■ **What you should do**
Pull out every line with the word "nanobody" from the entries below.

■ **Material for this task**
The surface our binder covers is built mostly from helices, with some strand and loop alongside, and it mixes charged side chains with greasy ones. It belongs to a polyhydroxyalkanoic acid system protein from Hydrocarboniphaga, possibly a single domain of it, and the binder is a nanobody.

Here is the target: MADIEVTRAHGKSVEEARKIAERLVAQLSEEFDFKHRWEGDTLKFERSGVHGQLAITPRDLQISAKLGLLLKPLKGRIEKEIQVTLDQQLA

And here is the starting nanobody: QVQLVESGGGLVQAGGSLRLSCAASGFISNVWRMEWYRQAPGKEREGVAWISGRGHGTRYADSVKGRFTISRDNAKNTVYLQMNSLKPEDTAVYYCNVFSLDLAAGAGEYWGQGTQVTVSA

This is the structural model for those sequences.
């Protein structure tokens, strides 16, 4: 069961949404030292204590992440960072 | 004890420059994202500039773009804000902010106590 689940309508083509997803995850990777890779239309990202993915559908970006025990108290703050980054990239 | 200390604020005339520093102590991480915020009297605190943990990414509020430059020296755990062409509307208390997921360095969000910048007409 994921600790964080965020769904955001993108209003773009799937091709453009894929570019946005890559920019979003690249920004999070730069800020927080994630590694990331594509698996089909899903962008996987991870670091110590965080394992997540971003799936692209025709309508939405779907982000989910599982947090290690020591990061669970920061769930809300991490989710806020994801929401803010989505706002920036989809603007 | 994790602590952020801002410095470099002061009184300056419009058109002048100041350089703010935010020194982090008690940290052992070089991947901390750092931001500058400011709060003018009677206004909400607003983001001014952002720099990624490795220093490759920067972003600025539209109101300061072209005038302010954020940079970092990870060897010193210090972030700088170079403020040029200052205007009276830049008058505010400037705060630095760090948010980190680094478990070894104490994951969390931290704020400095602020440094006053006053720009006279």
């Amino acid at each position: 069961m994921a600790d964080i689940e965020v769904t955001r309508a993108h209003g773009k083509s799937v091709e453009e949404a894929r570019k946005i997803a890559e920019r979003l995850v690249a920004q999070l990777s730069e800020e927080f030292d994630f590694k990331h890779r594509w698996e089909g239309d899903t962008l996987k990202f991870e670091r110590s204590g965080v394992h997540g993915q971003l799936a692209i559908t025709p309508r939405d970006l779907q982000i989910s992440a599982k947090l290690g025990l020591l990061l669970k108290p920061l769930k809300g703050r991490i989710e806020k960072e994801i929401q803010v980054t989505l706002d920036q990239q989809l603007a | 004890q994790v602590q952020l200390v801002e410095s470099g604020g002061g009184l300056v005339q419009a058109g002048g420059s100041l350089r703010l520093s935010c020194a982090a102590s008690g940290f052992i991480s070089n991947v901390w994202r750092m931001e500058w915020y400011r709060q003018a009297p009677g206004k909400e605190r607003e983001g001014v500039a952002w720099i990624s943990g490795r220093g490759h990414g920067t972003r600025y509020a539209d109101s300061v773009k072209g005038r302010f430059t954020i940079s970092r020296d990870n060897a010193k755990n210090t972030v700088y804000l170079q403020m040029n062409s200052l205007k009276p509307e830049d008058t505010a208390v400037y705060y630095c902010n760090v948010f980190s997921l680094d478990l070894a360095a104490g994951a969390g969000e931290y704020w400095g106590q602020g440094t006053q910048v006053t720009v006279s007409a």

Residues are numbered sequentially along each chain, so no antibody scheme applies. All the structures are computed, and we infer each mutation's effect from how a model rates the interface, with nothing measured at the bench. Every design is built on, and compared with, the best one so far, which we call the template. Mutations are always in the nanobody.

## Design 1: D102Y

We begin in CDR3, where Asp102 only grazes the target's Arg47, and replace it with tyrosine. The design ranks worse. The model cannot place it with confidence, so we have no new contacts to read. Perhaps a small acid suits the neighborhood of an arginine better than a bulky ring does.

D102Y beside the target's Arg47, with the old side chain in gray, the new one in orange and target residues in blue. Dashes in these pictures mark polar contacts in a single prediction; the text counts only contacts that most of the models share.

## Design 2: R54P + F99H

■ **Response to the exercise**
The surface our binder covers is built mostly from helices, with some strand and loop alongside, and it mixes charged side chains with greasy ones. It belongs to a polyhydroxyalkanoic acid system protein from Hydrocarboniphaga, possibly a single domain of it, and the binder is a nanobody.
And here is the starting nanobody: QVQLVESGGGLVQAGGSLRLSCAASGFISNVWRMEWYRQAPGKEREGVAWISGRGHGTRYADSVKGRFTISRDNAKNTVYLQMNSLKPEDTAVYYCNVFSLDLAAGAGEYWGQGTQVTVSA
Residues are numbered sequentially along each chain, so no antibody scheme applies. All the structures are computed, and we infer each mutation's effect from how a model rates the interface, with nothing measured at the bench. Every design is built on, and compared with, the best one so far, which we call the template. Mutations are always in the nanobody.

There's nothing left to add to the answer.